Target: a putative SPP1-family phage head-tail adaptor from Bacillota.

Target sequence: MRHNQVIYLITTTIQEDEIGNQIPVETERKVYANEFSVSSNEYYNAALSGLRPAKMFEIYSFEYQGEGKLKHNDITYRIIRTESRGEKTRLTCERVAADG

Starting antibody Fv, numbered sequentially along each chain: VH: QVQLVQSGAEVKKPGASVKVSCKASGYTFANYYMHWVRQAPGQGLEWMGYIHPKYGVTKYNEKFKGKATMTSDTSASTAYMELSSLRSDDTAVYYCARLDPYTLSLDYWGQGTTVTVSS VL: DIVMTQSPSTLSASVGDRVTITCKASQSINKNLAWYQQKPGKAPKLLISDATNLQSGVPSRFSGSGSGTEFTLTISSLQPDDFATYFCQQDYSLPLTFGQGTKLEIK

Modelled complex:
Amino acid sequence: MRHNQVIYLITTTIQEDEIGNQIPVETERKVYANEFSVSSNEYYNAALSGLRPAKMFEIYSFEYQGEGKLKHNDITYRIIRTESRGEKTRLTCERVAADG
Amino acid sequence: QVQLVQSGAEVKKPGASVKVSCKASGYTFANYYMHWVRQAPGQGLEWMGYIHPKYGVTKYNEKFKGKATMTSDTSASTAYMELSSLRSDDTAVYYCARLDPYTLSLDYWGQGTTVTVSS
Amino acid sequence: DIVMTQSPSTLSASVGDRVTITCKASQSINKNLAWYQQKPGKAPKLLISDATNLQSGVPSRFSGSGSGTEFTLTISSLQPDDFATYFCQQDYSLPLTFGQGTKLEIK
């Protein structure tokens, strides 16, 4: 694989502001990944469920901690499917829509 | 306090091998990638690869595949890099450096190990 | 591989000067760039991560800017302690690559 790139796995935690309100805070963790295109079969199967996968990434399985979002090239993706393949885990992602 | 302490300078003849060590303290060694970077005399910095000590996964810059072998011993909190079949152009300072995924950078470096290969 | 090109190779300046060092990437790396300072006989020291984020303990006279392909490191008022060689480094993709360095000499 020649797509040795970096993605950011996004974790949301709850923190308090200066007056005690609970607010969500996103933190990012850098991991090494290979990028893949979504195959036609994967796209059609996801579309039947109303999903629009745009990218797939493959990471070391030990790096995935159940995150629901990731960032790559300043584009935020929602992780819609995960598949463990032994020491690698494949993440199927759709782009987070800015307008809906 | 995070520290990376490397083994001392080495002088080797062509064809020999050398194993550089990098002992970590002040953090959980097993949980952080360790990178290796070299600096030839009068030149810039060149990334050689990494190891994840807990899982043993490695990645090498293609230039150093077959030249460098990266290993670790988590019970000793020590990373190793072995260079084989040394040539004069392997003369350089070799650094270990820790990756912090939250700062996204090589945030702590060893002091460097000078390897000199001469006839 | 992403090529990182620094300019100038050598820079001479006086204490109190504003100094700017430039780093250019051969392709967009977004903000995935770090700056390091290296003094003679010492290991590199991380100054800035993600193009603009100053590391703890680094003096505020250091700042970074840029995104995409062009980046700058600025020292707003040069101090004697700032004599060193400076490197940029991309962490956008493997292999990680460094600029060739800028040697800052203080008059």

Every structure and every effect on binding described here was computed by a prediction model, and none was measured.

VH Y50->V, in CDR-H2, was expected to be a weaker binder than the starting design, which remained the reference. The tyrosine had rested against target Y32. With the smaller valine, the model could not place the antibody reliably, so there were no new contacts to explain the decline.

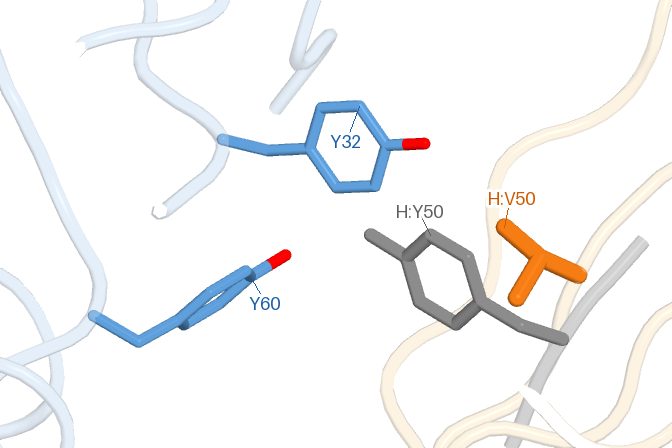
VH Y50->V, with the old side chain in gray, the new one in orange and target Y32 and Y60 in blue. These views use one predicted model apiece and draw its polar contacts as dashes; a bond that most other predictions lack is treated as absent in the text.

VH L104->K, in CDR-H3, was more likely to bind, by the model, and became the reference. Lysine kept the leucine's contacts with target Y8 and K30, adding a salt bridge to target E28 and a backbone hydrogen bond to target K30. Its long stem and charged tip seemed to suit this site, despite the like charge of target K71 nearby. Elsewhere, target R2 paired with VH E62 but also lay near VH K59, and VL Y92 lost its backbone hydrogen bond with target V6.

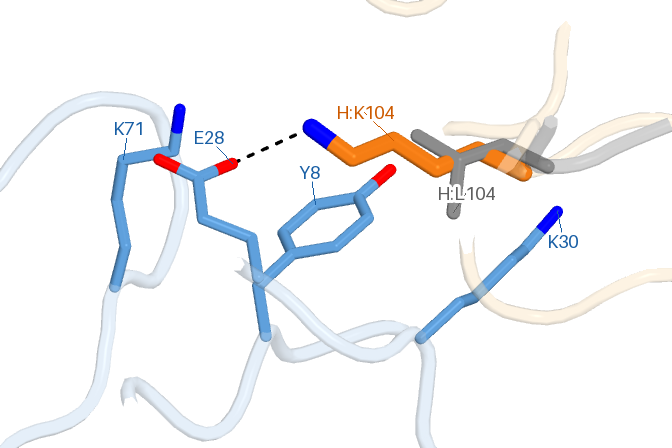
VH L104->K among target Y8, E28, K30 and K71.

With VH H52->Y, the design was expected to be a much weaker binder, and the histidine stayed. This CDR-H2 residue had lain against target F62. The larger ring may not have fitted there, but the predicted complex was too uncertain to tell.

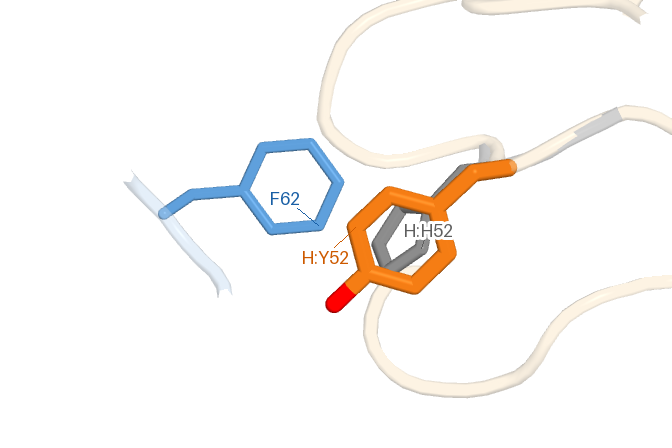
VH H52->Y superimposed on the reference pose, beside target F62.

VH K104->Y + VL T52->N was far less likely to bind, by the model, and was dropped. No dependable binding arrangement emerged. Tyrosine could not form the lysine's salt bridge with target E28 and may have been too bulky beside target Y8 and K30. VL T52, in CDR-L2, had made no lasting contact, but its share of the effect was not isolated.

----------------------------------------

Out of the material above, select every line that holds the string "likely".

VH L104->K, in CDR-H3, was more likely to bind, by the model, and became the reference. Lysine kept the leucine's contacts with target Y8 and K30, adding a salt bridge to target E28 and a backbone hydrogen bond to target K30. Its long stem and charged tip seemed to suit this site, despite the like charge of target K71 nearby. Elsewhere, target R2 paired with VH E62 but also lay near VH K59, and VL Y92 lost its backbone hydrogen bond with target V6.
VH K104->Y + VL T52->N was far less likely to bind, by the model, and was dropped. No dependable binding arrangement emerged. Tyrosine could not form the lysine's salt bridge with target E28 and may have been too bulky beside target Y8 and K30. VL T52, in CDR-L2, had made no lasting contact, but its share of the effect was not isolated.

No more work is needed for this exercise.